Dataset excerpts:
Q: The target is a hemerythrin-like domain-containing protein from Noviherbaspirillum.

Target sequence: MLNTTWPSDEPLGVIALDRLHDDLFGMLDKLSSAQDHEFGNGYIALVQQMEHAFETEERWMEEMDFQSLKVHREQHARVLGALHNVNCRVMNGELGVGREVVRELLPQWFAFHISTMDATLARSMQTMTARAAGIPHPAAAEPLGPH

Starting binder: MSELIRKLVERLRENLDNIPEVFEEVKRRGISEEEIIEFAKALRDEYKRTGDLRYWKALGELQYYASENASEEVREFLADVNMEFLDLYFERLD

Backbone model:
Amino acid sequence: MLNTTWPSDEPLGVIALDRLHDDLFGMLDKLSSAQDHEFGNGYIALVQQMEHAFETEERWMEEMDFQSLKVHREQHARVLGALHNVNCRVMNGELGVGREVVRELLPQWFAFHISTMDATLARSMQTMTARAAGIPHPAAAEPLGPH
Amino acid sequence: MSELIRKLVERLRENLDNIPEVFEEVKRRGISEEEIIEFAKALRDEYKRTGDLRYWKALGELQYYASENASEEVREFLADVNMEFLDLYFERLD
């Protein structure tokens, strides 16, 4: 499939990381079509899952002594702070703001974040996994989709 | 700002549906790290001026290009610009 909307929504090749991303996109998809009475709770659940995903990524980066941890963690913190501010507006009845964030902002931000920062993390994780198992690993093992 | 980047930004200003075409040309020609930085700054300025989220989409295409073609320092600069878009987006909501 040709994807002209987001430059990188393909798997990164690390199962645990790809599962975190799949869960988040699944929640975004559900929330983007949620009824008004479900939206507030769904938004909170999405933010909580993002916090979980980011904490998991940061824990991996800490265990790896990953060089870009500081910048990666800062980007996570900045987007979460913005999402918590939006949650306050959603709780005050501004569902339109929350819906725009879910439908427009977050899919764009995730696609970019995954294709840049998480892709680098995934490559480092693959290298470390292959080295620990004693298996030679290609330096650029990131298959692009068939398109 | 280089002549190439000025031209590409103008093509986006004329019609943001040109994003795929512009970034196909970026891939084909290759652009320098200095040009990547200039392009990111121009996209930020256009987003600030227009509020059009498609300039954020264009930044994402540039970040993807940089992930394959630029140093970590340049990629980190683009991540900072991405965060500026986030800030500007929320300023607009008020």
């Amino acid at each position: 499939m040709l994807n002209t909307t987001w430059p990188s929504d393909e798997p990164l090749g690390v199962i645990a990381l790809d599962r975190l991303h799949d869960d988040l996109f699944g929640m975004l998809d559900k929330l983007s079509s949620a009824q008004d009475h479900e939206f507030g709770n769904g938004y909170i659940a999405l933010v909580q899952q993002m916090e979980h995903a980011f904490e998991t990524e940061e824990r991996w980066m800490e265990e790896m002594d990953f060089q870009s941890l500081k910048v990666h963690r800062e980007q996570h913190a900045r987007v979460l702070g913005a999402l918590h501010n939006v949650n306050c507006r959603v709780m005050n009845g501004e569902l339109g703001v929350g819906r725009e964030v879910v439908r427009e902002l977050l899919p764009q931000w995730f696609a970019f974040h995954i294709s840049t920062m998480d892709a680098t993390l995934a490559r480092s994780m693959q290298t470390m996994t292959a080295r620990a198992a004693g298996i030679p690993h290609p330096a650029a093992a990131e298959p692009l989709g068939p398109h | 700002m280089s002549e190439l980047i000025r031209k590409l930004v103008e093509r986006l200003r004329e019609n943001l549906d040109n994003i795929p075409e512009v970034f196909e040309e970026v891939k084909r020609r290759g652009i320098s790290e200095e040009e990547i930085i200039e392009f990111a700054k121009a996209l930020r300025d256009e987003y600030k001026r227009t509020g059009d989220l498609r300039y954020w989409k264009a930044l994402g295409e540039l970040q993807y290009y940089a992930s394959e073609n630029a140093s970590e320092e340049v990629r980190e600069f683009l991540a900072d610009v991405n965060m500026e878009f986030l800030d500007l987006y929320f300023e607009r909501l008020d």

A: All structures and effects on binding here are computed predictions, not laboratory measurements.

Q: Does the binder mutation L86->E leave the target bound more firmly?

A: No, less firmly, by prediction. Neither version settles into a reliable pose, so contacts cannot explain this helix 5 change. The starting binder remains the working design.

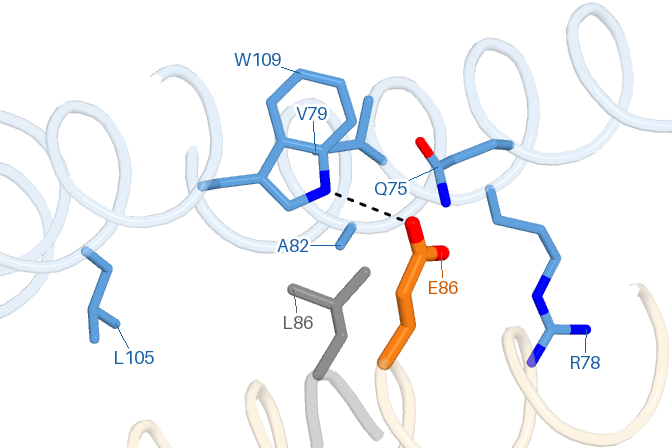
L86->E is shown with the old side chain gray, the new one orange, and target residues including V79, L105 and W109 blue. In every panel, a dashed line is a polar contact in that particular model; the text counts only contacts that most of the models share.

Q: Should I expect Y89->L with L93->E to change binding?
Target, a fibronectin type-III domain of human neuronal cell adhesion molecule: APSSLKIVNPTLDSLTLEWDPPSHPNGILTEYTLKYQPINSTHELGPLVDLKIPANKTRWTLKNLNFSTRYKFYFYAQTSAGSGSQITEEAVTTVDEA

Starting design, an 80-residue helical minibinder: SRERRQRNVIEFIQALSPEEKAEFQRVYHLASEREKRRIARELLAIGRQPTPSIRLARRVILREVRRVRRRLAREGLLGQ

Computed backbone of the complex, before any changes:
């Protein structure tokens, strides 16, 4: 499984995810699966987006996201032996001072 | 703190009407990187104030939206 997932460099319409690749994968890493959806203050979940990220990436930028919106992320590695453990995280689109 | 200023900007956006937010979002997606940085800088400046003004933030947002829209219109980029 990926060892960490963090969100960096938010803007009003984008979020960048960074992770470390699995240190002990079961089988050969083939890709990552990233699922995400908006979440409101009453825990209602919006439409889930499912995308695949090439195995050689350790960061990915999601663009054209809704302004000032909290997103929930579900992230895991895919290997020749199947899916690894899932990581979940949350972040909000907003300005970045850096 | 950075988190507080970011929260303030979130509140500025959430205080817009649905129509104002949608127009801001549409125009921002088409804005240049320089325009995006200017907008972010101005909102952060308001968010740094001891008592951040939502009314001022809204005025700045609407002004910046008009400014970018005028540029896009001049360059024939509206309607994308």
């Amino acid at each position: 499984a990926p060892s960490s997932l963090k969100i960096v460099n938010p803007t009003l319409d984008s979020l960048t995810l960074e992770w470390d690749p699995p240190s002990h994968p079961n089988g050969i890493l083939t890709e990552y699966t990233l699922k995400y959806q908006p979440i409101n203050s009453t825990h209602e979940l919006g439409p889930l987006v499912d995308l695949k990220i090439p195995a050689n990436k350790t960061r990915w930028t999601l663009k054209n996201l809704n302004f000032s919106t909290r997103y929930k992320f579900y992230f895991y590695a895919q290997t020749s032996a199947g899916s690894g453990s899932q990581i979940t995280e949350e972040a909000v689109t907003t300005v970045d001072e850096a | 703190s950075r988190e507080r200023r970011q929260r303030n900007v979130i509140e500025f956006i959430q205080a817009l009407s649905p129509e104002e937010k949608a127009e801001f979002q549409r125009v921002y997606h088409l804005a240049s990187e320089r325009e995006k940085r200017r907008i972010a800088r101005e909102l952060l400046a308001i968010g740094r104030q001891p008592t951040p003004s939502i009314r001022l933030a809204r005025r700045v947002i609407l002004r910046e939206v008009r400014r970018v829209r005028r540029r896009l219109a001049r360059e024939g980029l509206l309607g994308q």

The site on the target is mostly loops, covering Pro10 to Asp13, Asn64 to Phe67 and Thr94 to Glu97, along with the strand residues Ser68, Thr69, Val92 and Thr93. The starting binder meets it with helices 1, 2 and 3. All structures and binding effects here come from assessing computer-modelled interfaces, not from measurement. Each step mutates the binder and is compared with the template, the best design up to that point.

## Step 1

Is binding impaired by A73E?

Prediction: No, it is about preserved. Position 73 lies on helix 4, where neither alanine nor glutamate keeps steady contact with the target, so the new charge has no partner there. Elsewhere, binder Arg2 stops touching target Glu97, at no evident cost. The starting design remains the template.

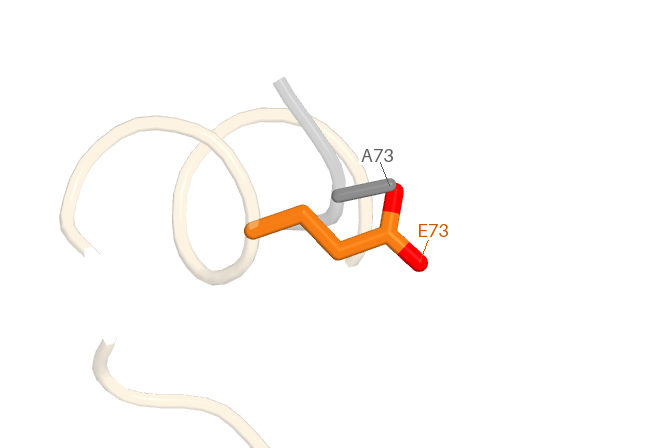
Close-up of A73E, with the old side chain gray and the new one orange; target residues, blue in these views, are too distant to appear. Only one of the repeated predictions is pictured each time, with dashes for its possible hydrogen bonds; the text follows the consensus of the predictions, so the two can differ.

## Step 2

* [The task]: Given the records above, reproduce precisely and only the lines between the line holding "Starting design, an" and the line holding "Computed backbone of", inclusive.

* [Your response]:
Starting design, an 80-residue helical minibinder: SRERRQRNVIEFIQALSPEEKAEFQRVYHLASEREKRRIARELLAIGRQPTPSIRLARRVILREVRRVRRRLAREGLLGQ

Computed backbone of the complex, before any changes:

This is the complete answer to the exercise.